Exercise directions:
Lines from the one containing "Arg58→Gln, also in" through the last line of the records below need to be repeated exactly; nothing else, and no pictures.

═══ Source material ═══

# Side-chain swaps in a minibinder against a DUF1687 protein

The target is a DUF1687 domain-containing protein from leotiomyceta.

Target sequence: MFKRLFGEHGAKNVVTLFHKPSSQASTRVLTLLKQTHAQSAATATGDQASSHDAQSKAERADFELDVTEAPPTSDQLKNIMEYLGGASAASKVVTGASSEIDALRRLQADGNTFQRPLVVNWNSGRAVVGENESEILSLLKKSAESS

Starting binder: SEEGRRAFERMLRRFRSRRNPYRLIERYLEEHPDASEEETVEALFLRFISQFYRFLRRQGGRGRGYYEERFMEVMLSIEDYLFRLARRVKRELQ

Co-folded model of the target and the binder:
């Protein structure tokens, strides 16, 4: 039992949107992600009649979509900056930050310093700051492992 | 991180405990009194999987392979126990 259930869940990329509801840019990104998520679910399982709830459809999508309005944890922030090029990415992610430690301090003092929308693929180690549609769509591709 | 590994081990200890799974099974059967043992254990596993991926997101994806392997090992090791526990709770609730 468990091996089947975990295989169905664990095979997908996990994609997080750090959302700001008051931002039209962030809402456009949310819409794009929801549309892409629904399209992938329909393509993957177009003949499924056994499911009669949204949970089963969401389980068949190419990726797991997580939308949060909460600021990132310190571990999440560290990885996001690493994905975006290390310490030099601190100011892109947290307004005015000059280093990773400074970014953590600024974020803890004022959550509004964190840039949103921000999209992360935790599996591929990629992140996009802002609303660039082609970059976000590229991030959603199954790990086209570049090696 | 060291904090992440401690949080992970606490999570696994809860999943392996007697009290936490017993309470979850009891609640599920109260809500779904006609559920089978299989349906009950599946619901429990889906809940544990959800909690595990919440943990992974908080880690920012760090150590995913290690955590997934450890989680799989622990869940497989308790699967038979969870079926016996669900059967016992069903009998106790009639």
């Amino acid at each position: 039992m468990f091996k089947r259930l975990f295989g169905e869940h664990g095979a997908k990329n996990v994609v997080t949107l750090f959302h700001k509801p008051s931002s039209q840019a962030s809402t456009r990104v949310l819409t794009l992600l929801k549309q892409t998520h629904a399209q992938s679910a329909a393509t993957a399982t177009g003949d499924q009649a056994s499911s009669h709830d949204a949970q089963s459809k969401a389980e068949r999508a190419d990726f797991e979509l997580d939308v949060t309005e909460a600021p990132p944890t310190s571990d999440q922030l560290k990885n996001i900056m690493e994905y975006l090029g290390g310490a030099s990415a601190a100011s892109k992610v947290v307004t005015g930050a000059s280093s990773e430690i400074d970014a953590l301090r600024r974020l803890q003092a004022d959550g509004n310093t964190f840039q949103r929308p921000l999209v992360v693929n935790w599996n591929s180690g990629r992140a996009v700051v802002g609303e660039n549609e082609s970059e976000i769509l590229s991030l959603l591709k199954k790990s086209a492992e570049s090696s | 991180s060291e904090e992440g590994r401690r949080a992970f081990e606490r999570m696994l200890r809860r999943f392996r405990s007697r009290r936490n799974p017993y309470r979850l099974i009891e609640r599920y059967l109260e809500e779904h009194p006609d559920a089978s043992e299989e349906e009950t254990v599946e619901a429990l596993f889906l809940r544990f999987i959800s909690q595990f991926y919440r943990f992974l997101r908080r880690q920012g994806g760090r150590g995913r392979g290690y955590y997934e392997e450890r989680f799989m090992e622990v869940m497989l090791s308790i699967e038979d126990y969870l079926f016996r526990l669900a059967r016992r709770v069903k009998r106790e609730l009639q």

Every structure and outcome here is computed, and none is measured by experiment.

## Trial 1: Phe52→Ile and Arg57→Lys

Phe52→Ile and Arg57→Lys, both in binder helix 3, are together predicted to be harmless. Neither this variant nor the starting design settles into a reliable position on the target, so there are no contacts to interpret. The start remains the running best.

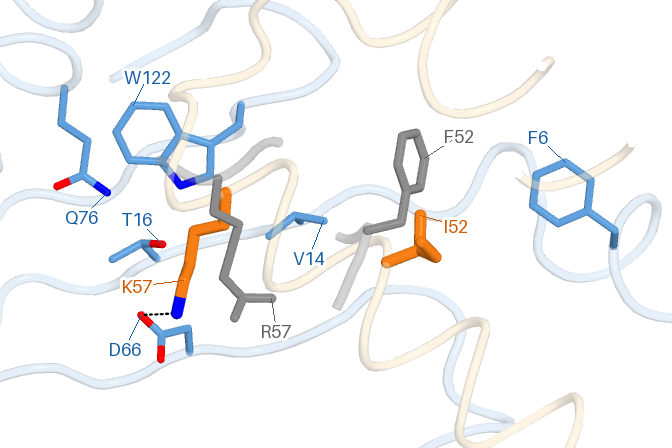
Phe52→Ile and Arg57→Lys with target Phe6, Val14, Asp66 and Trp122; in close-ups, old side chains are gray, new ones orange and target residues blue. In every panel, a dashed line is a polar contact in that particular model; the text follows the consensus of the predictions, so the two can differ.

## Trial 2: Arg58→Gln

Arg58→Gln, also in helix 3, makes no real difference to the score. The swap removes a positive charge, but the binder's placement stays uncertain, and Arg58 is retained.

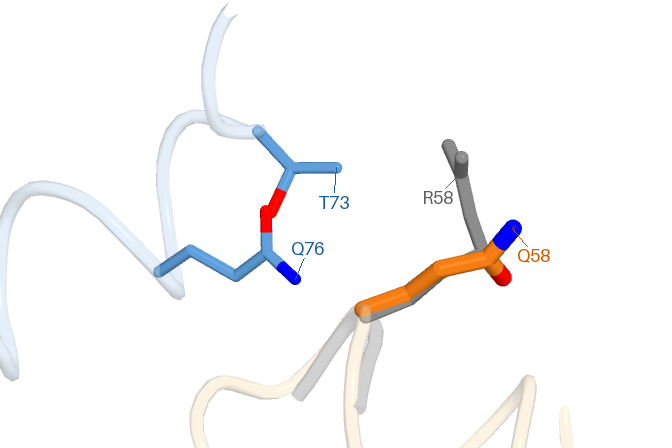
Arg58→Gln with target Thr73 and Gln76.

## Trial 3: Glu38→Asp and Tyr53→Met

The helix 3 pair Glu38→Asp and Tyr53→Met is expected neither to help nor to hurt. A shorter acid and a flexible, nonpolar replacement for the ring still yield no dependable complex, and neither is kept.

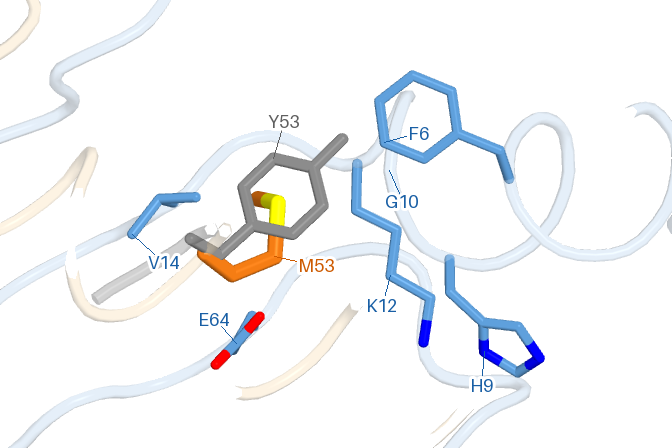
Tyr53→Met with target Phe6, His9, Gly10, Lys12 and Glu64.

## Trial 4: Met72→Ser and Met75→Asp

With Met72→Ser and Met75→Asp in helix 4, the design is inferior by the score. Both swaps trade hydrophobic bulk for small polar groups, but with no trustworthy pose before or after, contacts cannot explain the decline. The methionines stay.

═══

Response:
Arg58→Gln, also in helix 3, makes no real difference to the score. The swap removes a positive charge, but the binder's placement stays uncertain, and Arg58 is retained.

Arg58→Gln with target Thr73 and Gln76.

## Trial 3: Glu38→Asp and Tyr53→Met

The helix 3 pair Glu38→Asp and Tyr53→Met is expected neither to help nor to hurt. A shorter acid and a flexible, nonpolar replacement for the ring still yield no dependable complex, and neither is kept.

Tyr53→Met with target Phe6, His9, Gly10, Lys12 and Glu64.

## Trial 4: Met72→Ser and Met75→Asp

With Met72→Ser and Met75→Asp in helix 4, the design is inferior by the score. Both swaps trade hydrophobic bulk for small polar groups, but with no trustworthy pose before or after, contacts cannot explain the decline. The methionines stay.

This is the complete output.